AVAILABLE DATA

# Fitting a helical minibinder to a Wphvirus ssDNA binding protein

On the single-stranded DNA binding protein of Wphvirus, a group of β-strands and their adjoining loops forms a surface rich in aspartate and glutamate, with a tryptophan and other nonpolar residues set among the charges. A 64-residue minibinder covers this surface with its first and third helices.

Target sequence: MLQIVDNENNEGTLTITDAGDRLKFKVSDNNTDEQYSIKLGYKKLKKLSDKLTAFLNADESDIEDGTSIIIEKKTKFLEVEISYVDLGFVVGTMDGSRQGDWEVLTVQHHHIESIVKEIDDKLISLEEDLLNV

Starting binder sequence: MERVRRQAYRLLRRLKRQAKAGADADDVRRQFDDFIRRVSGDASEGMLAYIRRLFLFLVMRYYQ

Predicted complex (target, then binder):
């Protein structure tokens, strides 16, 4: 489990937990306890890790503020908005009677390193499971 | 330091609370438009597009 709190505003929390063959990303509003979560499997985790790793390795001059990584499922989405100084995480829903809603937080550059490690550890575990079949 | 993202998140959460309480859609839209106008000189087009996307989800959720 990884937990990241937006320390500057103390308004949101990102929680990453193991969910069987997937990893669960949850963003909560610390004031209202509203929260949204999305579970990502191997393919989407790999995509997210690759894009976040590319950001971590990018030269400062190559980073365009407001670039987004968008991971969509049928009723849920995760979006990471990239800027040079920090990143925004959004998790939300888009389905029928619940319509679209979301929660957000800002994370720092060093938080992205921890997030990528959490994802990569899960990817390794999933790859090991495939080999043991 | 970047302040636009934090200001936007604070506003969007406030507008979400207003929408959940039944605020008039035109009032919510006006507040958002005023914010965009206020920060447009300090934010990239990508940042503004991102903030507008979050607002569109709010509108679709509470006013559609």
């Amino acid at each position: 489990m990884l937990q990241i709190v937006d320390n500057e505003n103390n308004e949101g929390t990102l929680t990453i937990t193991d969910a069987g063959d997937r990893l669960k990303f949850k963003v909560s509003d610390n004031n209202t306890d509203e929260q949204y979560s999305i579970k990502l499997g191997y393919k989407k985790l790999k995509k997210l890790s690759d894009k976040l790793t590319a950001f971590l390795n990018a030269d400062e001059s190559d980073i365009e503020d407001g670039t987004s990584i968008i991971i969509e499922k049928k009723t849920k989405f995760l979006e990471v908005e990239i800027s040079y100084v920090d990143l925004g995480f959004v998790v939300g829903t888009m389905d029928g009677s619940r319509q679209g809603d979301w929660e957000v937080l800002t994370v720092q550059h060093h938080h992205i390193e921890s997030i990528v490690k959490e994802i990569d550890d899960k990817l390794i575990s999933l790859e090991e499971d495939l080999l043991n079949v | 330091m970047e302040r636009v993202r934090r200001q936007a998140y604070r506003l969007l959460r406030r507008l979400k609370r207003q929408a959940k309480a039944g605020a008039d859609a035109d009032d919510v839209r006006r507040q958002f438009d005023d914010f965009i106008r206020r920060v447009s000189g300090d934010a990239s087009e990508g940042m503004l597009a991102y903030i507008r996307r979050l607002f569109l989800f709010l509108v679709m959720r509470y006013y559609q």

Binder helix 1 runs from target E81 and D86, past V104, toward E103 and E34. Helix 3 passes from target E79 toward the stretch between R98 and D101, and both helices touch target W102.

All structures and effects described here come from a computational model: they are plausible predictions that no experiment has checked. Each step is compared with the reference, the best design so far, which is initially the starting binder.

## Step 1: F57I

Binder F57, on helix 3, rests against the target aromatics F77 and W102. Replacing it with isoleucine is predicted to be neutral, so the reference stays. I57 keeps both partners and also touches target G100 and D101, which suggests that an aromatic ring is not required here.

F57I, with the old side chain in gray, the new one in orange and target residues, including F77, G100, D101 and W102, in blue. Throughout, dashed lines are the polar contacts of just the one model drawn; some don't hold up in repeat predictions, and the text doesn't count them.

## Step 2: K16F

* * *

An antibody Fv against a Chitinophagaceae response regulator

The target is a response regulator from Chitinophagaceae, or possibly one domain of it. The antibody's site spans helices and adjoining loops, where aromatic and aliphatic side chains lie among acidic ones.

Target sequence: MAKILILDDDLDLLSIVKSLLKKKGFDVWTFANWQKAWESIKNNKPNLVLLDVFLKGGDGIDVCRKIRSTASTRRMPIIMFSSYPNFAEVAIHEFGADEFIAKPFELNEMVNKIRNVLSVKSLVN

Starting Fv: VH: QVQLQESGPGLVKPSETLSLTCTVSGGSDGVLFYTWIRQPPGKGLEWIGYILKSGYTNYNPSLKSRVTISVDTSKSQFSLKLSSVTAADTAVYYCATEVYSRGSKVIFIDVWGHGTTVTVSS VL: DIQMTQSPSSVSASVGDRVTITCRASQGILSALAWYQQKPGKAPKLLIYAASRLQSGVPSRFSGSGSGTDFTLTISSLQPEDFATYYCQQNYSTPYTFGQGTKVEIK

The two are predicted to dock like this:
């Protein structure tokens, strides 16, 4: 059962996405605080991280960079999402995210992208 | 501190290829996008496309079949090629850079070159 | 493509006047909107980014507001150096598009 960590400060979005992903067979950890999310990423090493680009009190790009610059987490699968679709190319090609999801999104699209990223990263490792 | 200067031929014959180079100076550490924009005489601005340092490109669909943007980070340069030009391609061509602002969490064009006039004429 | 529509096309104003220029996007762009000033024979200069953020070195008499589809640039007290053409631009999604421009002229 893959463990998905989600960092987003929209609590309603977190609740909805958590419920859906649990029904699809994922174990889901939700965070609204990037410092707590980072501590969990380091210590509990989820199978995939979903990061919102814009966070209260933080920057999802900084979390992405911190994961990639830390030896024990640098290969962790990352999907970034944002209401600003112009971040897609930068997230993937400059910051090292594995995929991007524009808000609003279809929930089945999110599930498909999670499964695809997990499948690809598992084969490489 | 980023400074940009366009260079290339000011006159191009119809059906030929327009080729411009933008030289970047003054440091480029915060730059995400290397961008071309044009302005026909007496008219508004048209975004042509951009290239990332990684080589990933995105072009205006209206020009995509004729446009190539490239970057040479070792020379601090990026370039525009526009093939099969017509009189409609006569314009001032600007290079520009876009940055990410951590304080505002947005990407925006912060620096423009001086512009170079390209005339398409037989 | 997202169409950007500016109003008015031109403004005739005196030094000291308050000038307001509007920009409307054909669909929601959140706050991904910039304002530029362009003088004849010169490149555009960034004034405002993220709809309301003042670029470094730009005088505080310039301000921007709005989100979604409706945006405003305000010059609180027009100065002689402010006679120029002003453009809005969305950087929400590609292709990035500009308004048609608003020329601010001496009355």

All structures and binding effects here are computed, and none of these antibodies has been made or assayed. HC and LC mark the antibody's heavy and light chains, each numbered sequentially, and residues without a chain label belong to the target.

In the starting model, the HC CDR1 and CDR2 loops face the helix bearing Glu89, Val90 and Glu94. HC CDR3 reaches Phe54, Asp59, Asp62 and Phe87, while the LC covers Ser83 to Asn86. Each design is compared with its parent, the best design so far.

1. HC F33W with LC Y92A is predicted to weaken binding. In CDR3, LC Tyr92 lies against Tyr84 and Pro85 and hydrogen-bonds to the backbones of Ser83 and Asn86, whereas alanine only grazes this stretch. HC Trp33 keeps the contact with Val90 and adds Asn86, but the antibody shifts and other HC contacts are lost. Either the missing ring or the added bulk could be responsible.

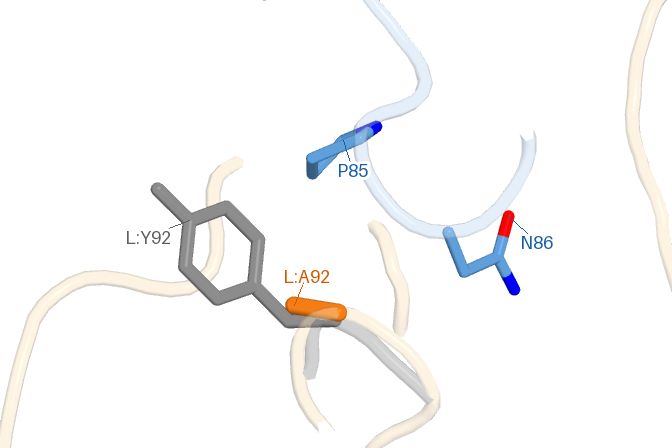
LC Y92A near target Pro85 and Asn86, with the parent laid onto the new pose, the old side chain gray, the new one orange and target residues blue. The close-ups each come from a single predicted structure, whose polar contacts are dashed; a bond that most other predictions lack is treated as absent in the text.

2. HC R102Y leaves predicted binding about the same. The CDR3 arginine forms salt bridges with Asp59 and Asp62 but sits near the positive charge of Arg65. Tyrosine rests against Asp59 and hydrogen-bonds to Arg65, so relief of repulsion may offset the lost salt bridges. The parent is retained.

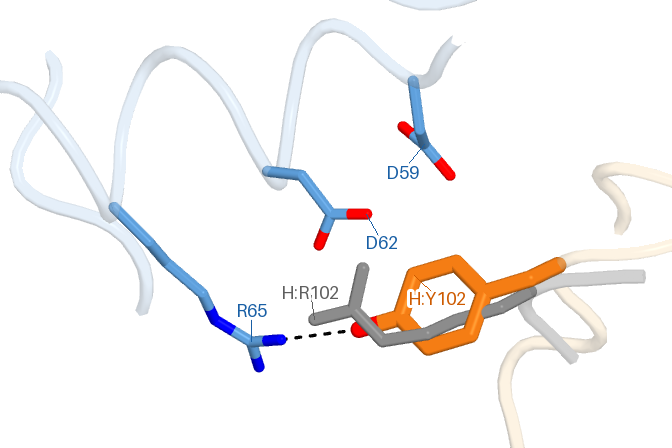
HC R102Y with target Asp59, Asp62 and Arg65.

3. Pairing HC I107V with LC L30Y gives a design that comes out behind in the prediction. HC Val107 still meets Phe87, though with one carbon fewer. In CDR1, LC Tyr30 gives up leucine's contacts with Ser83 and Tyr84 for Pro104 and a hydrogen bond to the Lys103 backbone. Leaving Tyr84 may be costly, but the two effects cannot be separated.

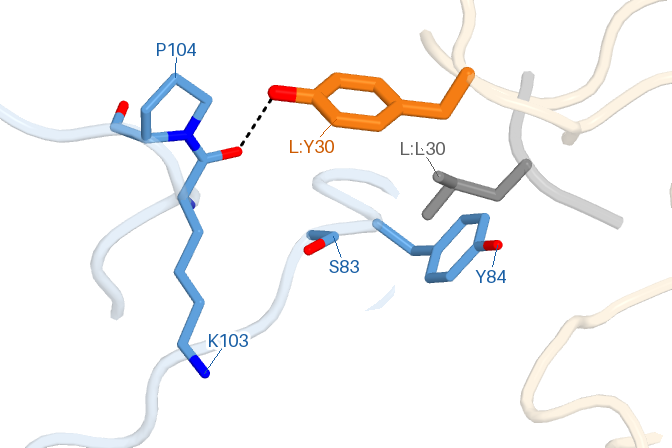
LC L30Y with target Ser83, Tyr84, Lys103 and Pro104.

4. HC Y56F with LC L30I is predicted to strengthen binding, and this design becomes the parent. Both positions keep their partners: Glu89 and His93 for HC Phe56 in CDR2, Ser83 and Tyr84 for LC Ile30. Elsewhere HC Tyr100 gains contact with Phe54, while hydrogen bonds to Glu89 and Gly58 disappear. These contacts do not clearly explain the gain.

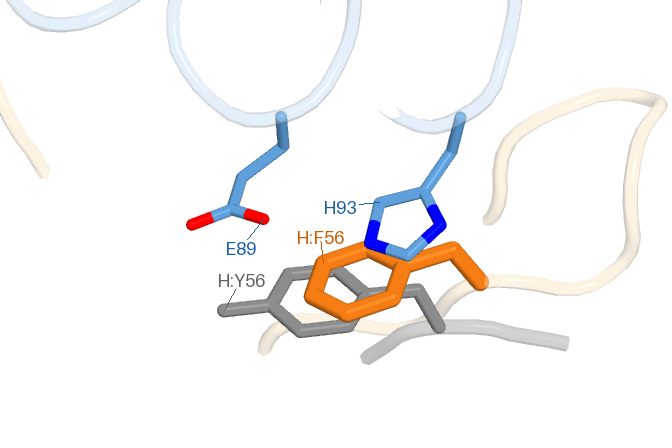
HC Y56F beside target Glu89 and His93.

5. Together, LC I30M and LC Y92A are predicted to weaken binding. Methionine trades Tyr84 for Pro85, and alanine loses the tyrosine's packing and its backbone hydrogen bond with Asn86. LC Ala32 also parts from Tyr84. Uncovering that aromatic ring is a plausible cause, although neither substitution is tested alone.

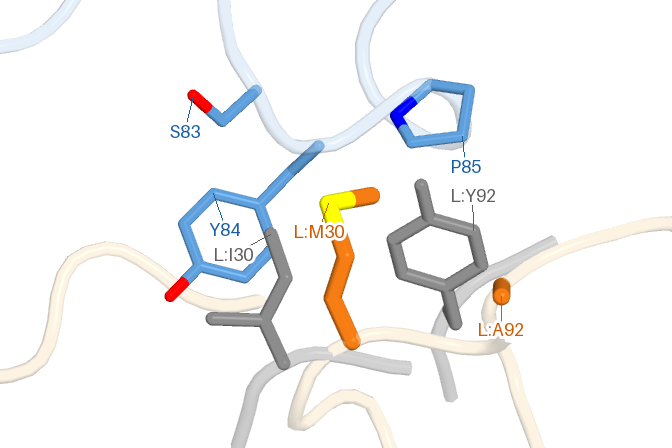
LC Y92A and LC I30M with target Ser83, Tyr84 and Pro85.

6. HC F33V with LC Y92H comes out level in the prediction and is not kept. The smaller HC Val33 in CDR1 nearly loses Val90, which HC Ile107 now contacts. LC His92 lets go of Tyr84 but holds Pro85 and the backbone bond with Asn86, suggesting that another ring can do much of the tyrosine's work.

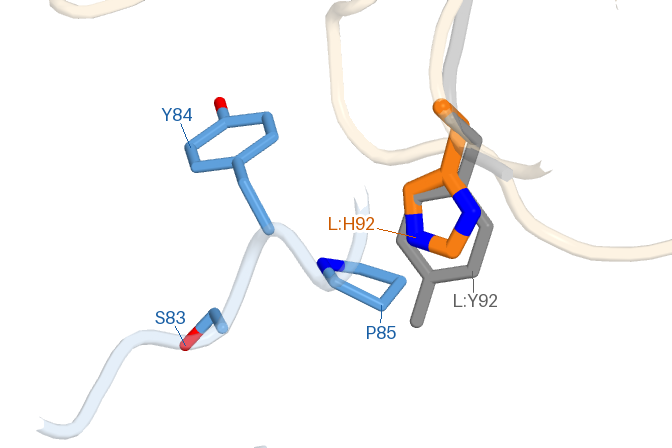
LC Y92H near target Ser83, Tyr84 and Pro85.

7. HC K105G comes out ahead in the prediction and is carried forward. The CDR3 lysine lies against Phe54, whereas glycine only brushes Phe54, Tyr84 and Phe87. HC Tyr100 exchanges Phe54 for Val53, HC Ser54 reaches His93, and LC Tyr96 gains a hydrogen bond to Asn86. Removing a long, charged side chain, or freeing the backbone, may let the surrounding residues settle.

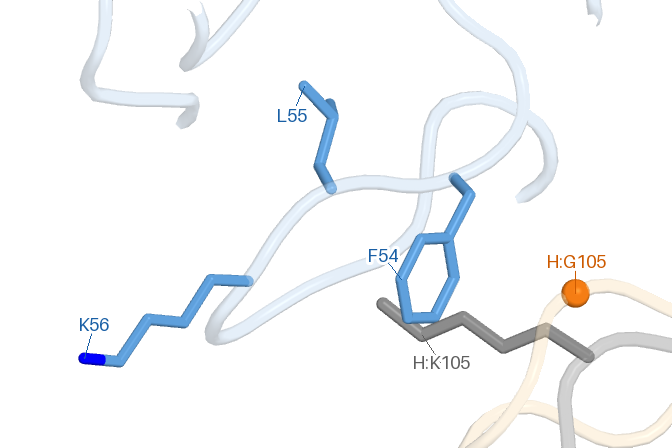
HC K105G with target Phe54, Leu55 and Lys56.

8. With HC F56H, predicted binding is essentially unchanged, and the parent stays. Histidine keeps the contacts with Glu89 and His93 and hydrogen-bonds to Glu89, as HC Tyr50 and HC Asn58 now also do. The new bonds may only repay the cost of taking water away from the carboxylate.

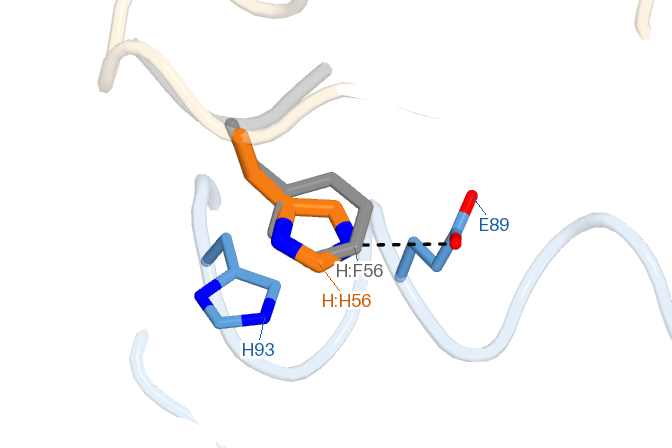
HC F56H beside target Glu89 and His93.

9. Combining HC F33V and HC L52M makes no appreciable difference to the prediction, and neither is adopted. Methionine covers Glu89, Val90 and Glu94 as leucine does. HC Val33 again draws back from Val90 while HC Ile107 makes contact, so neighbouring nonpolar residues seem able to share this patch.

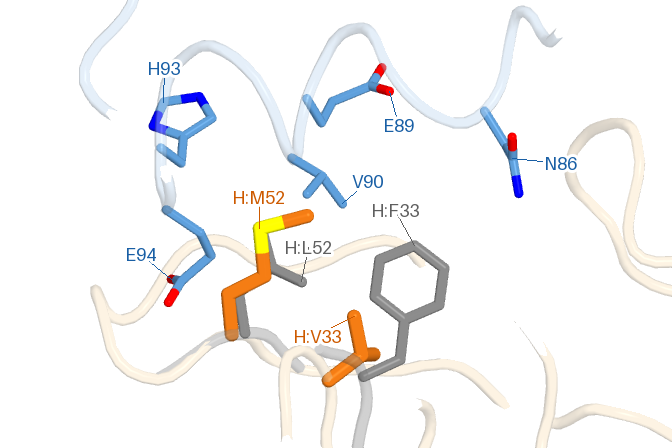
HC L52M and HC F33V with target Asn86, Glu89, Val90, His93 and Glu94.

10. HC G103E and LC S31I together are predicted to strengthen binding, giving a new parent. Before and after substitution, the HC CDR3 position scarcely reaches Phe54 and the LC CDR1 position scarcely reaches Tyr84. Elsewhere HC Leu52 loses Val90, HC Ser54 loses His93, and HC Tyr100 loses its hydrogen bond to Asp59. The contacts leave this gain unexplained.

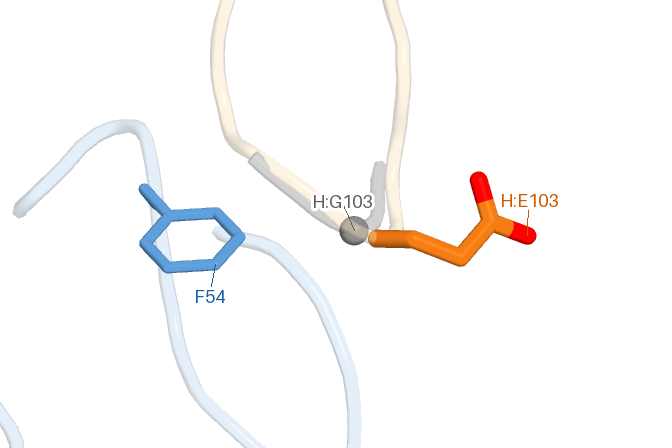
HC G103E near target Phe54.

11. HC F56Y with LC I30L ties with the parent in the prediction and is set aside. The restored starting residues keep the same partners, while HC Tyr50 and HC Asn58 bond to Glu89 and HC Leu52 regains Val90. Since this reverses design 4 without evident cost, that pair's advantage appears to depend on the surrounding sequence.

PROBLEM TO WORK ON
Please return the data above exactly as it stands from the line with "HC R102Y with target Asp59, Asp62 and Arg65." to the line with "LC L30Y with", keeping both of those lines but none of the pictures.

EXPECTED ANSWER
HC R102Y with target Asp59, Asp62 and Arg65.

3. Pairing HC I107V with LC L30Y gives a design that comes out behind in the prediction. HC Val107 still meets Phe87, though with one carbon fewer. In CDR1, LC Tyr30 gives up leucine's contacts with Ser83 and Tyr84 for Pro104 and a hydrogen bond to the Lys103 backbone. Leaving Tyr84 may be costly, but the two effects cannot be separated.

LC L30Y with target Ser83, Tyr84, Lys103 and Pro104.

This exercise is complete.